Please copy exactly the part of the records below that opens with the line containing "Q38R near target Arg29 and Asn33." and closes with the line containing "## Candidate 12: H43V and F44I", leaving out any pictures.

== == ==

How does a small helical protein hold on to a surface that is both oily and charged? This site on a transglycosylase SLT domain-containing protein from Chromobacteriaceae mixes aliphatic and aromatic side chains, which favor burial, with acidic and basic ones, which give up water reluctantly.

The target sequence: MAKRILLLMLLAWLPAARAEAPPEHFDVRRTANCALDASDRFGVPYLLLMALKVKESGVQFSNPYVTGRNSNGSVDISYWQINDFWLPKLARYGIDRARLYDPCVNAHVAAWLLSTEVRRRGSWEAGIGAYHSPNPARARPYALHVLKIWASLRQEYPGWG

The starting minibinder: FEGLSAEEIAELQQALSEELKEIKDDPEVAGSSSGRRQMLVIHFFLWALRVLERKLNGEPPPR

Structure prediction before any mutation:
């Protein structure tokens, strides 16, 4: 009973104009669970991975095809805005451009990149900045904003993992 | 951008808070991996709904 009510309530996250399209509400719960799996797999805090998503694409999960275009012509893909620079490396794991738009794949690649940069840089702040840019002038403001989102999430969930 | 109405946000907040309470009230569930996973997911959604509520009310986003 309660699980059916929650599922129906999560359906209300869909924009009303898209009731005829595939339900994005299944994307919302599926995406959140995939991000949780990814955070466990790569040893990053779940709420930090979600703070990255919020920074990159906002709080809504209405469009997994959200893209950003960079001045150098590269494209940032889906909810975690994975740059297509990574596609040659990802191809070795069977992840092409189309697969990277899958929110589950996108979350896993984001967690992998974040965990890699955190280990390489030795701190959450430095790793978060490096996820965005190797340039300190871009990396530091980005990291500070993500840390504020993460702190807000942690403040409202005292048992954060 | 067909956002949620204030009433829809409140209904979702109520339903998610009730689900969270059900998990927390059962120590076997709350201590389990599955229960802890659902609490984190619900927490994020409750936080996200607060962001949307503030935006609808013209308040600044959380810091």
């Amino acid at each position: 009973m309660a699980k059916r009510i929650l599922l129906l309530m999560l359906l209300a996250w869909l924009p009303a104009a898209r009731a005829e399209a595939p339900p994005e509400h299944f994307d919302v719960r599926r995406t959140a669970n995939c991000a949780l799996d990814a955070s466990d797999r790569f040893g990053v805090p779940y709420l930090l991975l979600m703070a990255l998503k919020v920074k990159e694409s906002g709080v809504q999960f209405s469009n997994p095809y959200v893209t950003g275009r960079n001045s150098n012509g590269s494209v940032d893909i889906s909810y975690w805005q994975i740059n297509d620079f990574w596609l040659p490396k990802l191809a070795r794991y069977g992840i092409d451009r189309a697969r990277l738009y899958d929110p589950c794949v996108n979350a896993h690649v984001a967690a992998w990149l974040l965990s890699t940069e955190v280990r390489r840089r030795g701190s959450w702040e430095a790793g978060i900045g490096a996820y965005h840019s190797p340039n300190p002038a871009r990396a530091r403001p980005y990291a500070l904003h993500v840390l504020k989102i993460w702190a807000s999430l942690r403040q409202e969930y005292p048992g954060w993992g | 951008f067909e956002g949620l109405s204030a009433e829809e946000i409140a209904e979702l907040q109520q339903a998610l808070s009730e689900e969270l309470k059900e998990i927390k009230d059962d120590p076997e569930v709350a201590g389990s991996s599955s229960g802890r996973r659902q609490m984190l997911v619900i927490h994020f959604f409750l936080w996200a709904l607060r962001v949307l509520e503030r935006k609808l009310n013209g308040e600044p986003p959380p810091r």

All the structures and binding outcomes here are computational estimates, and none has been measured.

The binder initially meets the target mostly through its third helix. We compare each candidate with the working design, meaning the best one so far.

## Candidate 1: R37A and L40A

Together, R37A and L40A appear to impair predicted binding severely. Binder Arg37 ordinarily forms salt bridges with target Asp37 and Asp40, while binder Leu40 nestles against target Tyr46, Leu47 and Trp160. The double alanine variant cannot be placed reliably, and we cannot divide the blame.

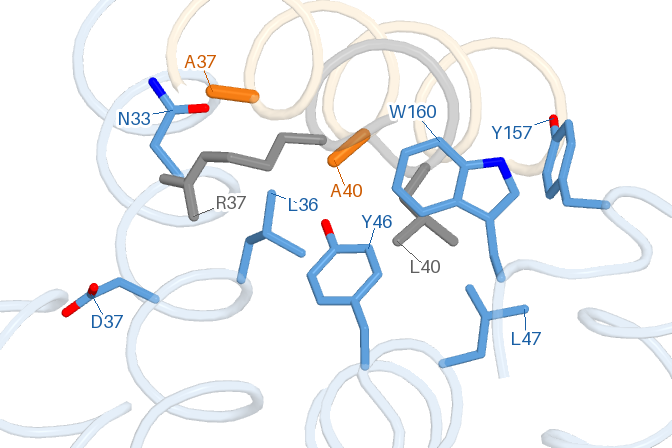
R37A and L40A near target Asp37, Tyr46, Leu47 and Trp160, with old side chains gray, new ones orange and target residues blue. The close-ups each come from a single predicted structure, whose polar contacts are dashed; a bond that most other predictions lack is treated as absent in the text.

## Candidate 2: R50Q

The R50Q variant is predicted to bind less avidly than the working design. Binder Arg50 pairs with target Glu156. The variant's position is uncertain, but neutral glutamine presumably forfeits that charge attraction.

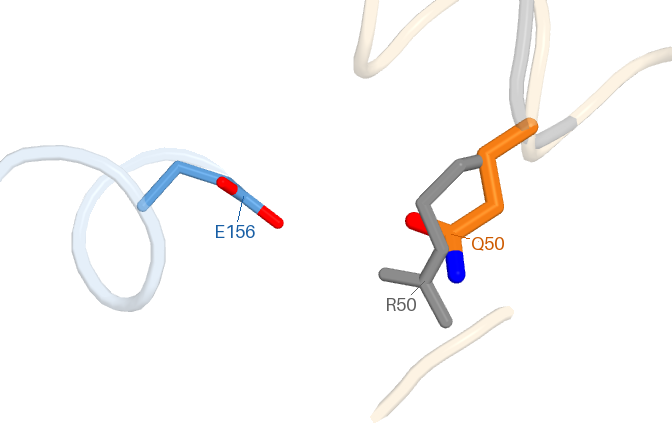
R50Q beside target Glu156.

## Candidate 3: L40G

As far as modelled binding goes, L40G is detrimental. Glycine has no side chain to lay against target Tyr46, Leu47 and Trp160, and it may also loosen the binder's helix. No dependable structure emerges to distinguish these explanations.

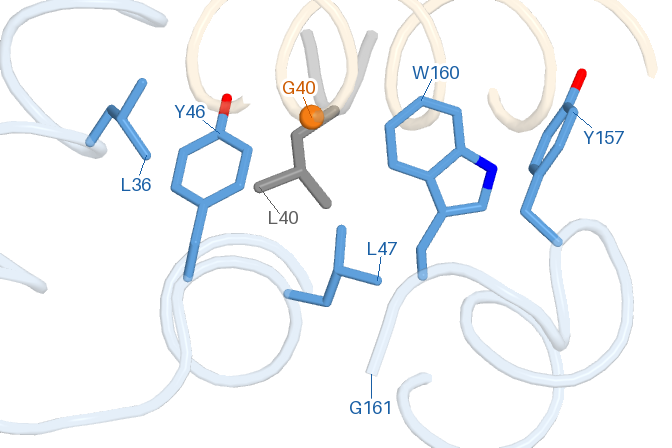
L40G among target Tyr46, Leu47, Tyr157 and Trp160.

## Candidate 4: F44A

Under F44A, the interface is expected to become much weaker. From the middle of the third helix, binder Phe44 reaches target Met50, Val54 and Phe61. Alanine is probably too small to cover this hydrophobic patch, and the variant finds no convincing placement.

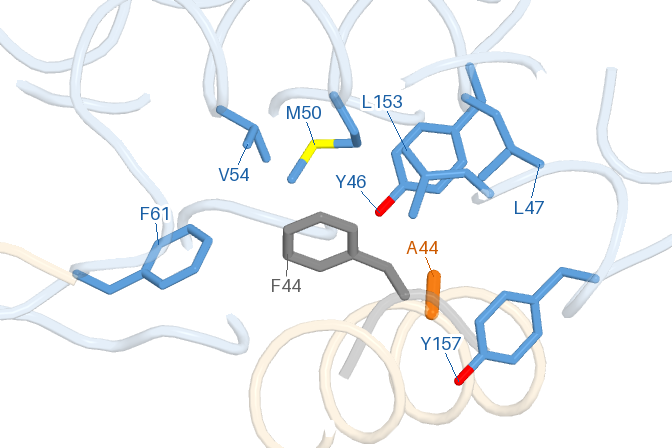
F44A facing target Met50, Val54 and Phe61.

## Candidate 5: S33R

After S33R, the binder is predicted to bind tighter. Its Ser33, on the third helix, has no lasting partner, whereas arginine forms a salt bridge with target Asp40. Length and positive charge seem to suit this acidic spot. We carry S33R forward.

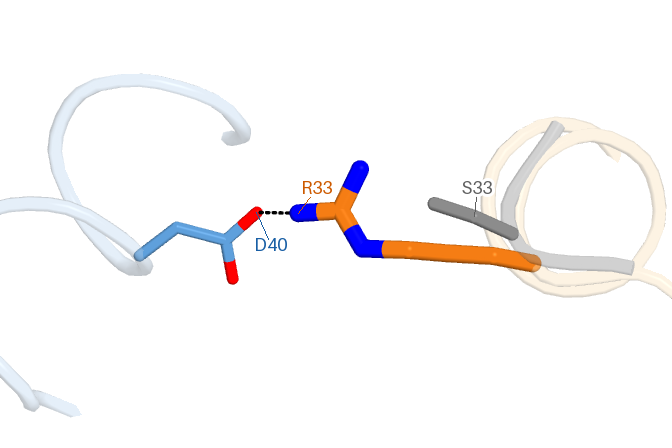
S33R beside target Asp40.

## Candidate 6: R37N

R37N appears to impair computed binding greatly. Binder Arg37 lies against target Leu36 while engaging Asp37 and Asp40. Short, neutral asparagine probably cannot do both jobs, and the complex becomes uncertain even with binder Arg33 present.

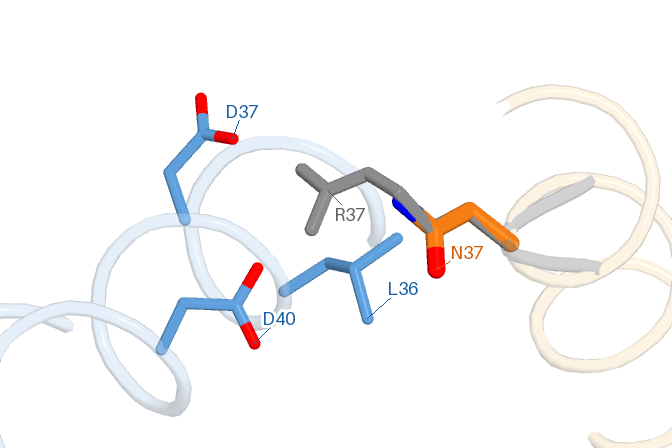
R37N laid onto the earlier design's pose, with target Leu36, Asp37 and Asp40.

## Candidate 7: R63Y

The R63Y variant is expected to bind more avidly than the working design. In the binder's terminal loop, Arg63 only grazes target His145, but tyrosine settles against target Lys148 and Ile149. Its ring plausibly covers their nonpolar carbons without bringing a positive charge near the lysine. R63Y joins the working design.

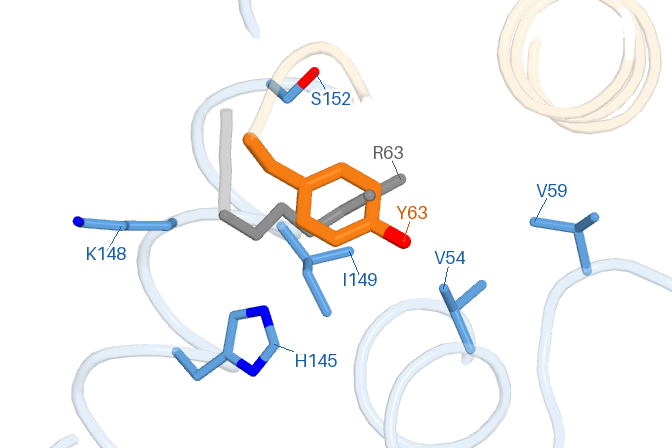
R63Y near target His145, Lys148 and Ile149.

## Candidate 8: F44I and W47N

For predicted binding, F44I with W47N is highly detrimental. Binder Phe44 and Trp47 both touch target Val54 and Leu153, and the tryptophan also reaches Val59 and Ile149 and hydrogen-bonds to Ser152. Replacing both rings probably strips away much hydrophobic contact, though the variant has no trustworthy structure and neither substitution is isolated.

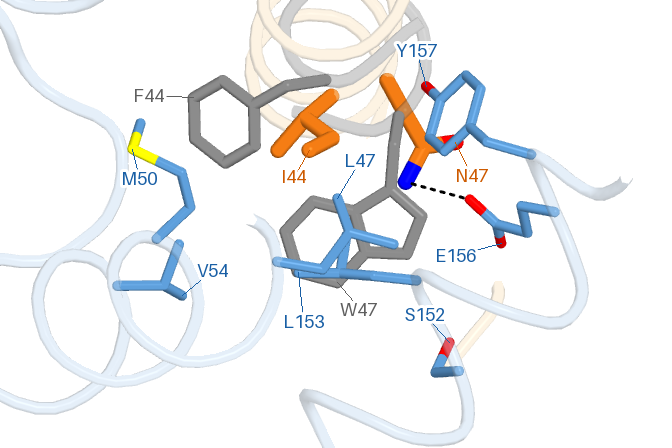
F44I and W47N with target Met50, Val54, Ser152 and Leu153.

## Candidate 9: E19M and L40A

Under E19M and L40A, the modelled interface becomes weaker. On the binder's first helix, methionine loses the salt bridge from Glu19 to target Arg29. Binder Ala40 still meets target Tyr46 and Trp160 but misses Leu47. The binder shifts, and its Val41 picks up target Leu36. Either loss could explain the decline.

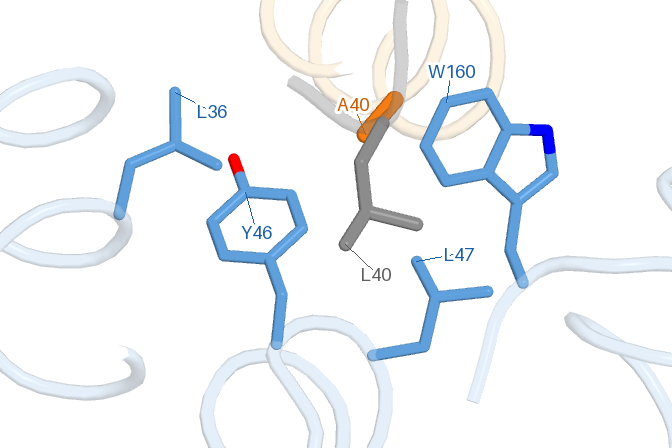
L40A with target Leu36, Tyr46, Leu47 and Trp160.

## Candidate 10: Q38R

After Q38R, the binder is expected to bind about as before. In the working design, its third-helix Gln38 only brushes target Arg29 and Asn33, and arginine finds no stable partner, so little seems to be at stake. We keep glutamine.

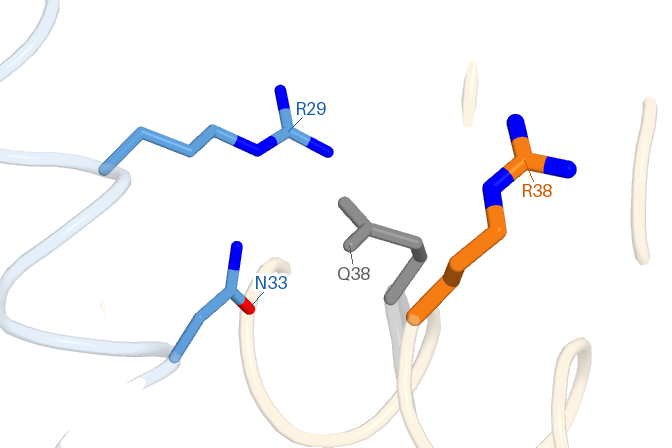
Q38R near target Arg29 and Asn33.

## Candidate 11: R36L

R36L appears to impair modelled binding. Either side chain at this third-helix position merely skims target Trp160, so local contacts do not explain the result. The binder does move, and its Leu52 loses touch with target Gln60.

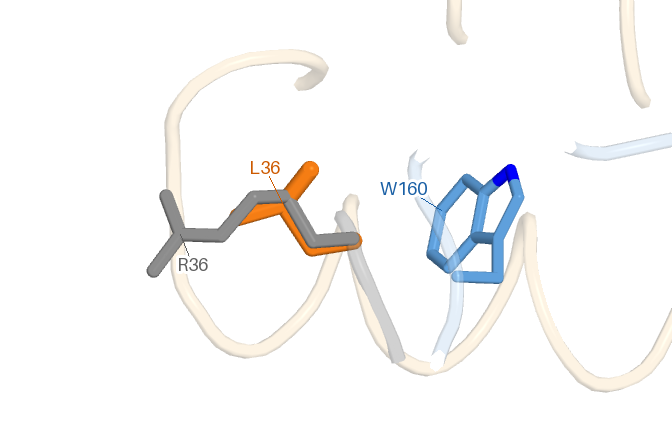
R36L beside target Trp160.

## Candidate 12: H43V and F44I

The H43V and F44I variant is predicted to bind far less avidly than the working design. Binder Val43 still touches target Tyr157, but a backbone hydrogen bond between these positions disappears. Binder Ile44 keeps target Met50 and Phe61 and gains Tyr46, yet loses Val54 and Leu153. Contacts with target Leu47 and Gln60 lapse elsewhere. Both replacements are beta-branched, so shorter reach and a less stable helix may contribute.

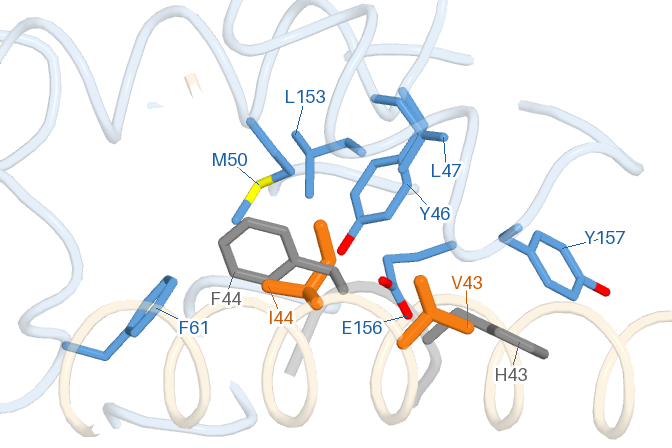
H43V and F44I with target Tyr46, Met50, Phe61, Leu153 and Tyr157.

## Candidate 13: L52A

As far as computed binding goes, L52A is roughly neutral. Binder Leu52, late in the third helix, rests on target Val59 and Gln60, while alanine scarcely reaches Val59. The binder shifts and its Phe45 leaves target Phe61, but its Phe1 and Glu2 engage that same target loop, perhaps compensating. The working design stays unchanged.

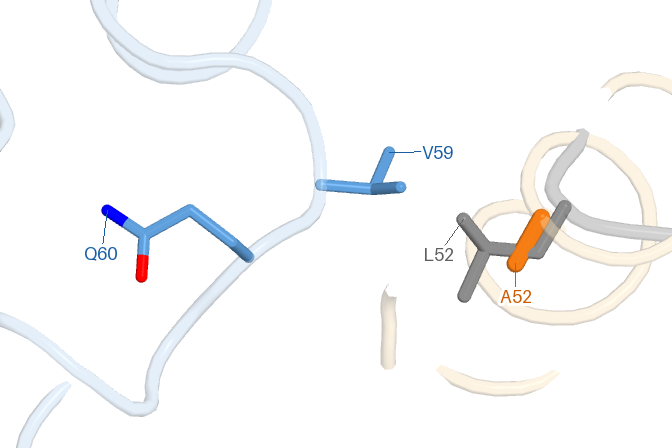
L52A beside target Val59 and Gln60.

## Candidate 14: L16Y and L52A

== == ==

◆ **Reply**:
Q38R near target Arg29 and Asn33.

## Candidate 11: R36L

R36L appears to impair modelled binding. Either side chain at this third-helix position merely skims target Trp160, so local contacts do not explain the result. The binder does move, and its Leu52 loses touch with target Gln60.

R36L beside target Trp160.

## Candidate 12: H43V and F44I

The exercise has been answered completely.